* Data for the task:
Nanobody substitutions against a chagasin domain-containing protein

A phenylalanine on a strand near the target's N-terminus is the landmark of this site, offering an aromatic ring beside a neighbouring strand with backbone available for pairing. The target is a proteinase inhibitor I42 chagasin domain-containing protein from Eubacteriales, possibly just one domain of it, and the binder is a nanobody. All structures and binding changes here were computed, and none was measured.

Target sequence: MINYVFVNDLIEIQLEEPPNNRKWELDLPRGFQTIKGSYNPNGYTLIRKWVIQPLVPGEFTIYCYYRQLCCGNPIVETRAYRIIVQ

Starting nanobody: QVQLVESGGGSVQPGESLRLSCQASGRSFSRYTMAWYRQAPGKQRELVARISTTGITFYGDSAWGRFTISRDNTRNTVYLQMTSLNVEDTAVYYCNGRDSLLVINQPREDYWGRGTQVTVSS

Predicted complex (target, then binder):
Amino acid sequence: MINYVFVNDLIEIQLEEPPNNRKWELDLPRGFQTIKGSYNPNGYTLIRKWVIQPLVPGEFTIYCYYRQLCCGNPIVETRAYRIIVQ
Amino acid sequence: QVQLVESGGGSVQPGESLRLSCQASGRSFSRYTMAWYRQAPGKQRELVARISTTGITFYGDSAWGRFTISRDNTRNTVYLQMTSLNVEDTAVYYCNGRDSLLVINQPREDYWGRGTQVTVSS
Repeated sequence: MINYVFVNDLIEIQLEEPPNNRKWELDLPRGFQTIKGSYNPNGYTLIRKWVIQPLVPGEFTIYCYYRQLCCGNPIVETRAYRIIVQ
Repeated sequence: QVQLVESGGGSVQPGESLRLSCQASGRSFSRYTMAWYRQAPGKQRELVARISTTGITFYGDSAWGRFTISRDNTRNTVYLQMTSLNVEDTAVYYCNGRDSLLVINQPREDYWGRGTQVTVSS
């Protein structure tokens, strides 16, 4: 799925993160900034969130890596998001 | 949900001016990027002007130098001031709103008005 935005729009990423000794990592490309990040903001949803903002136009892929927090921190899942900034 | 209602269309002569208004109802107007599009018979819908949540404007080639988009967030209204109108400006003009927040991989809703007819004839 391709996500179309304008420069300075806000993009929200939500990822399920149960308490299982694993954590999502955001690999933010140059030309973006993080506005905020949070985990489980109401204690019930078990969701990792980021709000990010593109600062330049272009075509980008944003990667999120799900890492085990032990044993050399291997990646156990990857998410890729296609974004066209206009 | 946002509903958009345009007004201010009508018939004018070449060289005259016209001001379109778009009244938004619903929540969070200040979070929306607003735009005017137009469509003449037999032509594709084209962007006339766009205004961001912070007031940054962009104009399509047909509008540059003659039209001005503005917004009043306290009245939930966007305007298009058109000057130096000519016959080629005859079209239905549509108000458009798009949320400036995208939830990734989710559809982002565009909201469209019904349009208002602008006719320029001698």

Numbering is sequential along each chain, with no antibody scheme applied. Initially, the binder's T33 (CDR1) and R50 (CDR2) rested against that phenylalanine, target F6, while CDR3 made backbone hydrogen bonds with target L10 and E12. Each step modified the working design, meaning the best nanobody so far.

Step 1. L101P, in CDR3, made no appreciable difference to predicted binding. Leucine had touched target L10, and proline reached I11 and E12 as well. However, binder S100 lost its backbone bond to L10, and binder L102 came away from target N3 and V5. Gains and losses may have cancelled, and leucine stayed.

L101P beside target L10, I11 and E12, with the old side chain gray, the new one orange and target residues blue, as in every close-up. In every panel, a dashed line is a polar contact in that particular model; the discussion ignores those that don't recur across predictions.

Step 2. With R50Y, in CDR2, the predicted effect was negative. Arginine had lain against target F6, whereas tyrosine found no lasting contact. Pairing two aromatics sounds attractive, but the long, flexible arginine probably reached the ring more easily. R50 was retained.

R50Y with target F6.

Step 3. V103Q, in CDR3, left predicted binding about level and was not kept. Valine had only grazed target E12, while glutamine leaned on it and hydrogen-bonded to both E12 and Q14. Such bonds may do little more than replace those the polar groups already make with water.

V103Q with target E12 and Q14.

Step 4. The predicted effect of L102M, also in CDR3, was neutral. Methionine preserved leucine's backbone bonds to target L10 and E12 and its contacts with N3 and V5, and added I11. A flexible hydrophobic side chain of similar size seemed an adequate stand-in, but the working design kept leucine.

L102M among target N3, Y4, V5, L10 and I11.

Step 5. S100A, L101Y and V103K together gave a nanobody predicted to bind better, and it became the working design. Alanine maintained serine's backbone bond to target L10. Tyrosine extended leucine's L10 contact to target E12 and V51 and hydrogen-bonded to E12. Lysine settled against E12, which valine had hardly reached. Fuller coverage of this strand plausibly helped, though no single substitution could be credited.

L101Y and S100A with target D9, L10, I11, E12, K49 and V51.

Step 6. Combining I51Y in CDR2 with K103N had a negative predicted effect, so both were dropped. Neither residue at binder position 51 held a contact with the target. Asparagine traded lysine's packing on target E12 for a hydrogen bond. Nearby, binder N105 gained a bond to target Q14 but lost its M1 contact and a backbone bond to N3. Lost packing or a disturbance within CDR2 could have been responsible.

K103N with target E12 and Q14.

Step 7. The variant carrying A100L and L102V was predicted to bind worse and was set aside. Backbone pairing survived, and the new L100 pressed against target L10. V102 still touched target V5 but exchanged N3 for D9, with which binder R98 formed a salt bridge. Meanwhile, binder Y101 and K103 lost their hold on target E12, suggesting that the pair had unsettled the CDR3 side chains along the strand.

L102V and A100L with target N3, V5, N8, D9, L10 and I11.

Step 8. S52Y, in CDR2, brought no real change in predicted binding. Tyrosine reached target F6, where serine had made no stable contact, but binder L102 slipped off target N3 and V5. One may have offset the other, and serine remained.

* To do: Each line holding "Amino" should be copied from the material above.

* Your response:
Amino acid sequence: MINYVFVNDLIEIQLEEPPNNRKWELDLPRGFQTIKGSYNPNGYTLIRKWVIQPLVPGEFTIYCYYRQLCCGNPIVETRAYRIIVQ
Amino acid sequence: QVQLVESGGGSVQPGESLRLSCQASGRSFSRYTMAWYRQAPGKQRELVARISTTGITFYGDSAWGRFTISRDNTRNTVYLQMTSLNVEDTAVYYCNGRDSLLVINQPREDYWGRGTQVTVSS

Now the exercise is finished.